Since there are few studies regarding the relationship between YB-1 and apoptosis, the effect of YB-1 on apoptosis was analyzed by evaluating alterations in the expression of apoptosis-related genes Bax and Bcl-2 in siRNA-1-treated cells compared to that in siCtr-treated cells, by RT-qPCR analysis. There were no significant gene expression differences between the siRNA-1-treated and siCtr-treated groups for either HCT116 or HT29 cells. In contrast, Bcl-2 expression levels were significantly decreased (P=0.018) and Bax levels were significantly increased (P=0.021) in siRNA-1-treated CaCo2 cells compared to that in siCtr-treated CaCo2 cells (Fig. 4).

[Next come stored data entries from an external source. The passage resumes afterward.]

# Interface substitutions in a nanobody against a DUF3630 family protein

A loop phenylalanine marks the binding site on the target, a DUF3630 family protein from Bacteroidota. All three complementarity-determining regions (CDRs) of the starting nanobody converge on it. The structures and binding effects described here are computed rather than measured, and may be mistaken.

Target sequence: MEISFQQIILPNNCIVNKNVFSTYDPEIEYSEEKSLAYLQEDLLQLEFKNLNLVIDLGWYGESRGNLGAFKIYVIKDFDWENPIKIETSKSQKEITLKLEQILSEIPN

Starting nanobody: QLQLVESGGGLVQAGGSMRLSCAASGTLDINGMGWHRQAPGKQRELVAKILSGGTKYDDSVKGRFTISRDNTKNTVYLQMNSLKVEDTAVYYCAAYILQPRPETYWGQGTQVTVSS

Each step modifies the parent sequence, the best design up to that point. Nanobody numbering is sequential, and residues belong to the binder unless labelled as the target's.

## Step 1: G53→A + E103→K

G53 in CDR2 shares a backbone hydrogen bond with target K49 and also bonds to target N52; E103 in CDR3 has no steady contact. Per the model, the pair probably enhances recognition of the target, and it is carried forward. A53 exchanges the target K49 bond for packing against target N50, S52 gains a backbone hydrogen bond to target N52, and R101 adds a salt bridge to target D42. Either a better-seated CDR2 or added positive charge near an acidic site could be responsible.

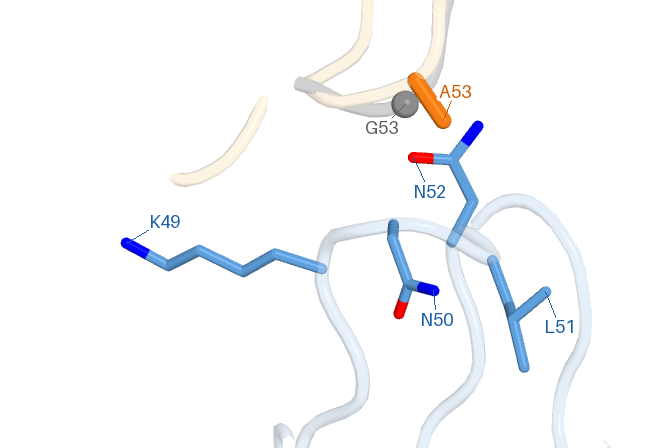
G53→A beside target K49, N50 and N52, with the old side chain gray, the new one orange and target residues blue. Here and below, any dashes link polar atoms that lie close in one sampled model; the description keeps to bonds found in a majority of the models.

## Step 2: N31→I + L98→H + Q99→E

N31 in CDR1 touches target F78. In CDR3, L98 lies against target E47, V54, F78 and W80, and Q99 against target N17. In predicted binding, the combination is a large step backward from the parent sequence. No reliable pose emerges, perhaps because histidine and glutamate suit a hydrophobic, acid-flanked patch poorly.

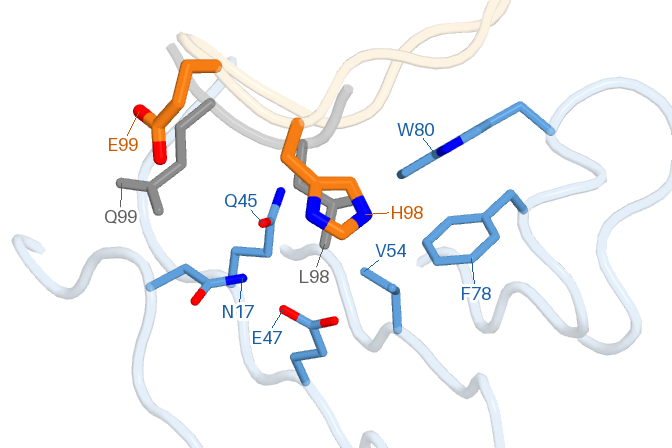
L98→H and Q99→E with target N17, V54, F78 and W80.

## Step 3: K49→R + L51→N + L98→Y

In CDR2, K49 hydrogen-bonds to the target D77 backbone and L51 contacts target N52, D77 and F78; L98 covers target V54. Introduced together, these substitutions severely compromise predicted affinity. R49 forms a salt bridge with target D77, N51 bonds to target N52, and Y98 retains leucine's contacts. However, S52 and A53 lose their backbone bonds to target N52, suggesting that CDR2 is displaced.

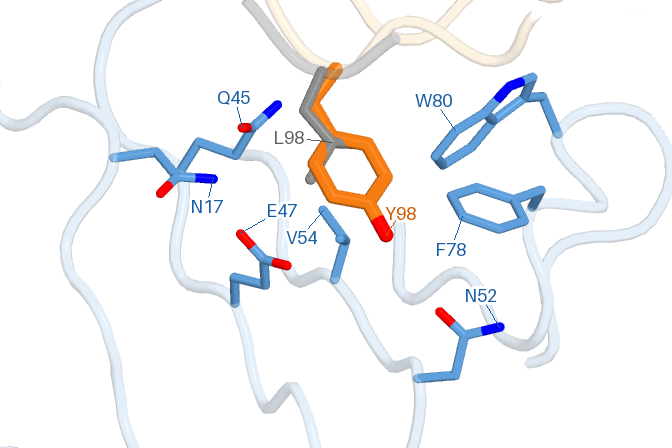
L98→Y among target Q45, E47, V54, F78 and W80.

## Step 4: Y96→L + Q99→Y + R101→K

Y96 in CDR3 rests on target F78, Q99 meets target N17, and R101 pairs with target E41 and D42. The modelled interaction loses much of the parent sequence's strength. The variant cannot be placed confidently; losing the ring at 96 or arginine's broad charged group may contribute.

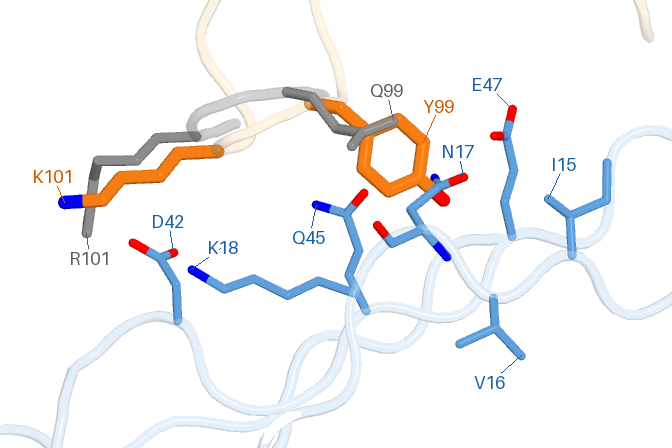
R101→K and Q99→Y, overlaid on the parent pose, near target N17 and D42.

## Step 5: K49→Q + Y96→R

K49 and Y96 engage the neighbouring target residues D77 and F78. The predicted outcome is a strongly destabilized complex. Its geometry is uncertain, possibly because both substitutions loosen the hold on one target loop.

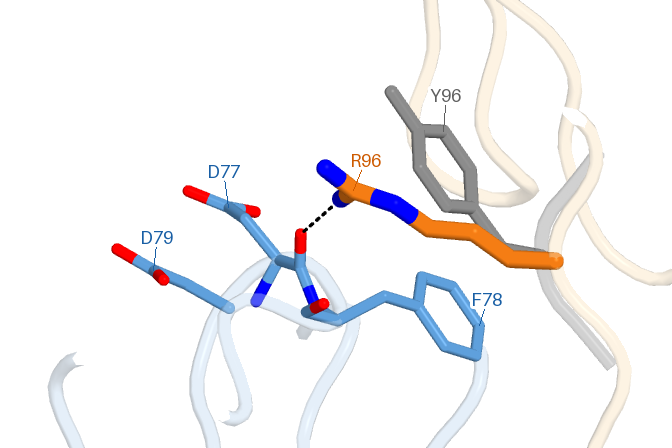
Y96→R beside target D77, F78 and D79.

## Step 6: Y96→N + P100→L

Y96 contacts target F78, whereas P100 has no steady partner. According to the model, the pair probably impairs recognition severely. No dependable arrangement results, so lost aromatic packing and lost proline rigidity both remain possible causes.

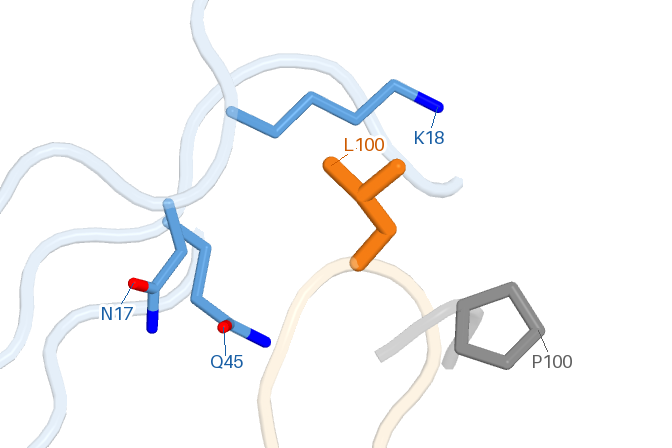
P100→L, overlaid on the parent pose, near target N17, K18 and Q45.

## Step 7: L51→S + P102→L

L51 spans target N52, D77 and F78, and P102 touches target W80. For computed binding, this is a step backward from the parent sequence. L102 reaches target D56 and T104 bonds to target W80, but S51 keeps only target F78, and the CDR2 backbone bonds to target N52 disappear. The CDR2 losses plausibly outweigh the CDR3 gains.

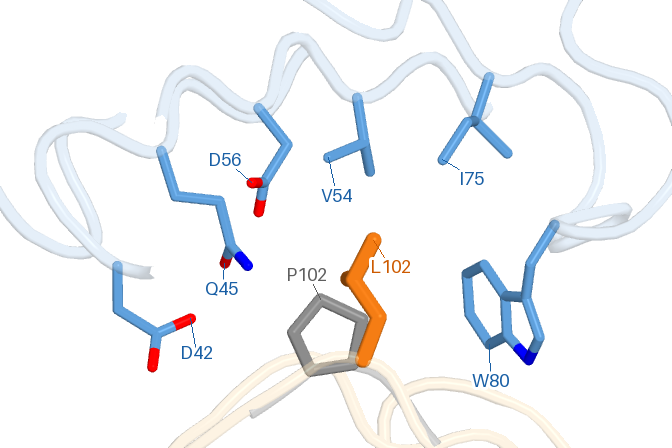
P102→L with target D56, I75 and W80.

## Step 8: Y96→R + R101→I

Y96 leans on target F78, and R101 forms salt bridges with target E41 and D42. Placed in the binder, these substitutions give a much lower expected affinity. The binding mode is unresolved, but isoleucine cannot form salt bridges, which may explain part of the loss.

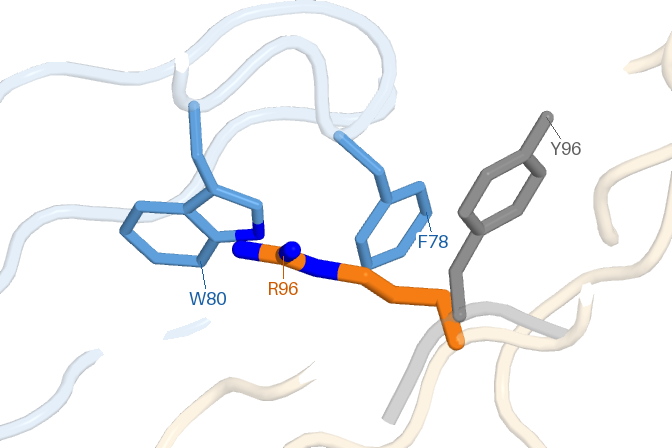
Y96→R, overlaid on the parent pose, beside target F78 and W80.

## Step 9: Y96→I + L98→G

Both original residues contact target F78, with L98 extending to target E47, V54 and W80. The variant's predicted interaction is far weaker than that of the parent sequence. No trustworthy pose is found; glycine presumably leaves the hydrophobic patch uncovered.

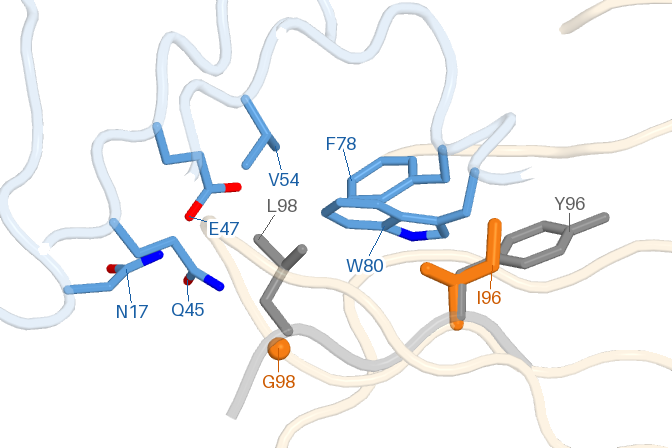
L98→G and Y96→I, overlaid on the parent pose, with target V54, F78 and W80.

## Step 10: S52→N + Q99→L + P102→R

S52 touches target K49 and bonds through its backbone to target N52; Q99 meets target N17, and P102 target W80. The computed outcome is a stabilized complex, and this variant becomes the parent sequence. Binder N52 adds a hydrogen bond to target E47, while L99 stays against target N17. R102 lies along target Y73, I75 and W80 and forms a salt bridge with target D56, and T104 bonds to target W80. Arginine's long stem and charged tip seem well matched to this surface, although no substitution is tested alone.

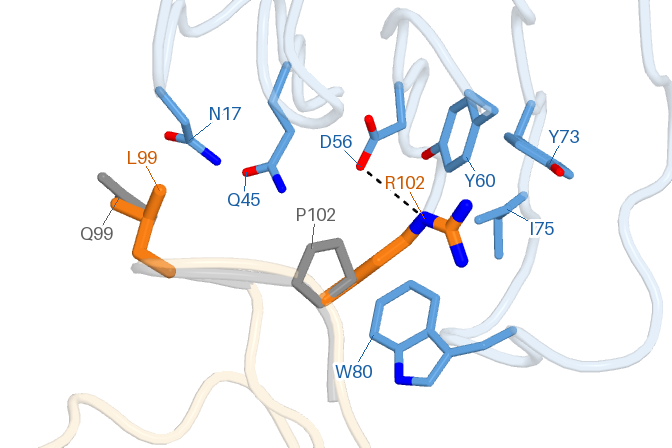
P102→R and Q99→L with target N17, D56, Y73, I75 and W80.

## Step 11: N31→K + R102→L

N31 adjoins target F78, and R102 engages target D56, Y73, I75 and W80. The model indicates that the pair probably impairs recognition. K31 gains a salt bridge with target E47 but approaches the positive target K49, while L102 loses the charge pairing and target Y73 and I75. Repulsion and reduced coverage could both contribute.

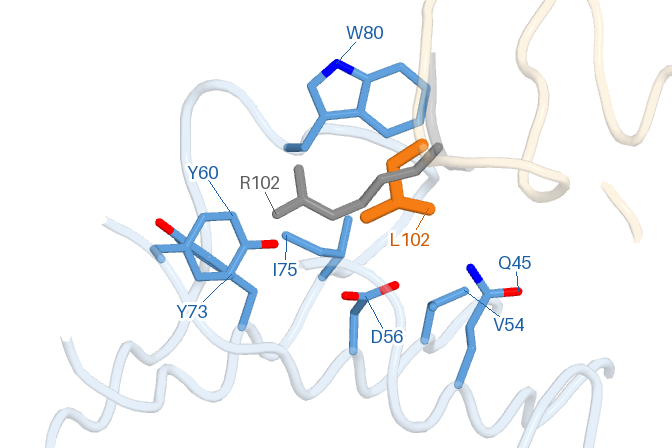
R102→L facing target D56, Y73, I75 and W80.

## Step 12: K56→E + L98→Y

EGFR protein expression was compared between the siRNA-1-treated and siCtr-treated groups by western blot analysis. There were no significant differences in EGFR expression between the siRNA-1-treated and siCtr-treated groups for either HCT116 or HT29 cells. However, EGFR expression was significantly decreased in the siRNA-1-treated group of CaCo2 cells compared to that in siCtr-treated CaCo2 cells (Fig. 5).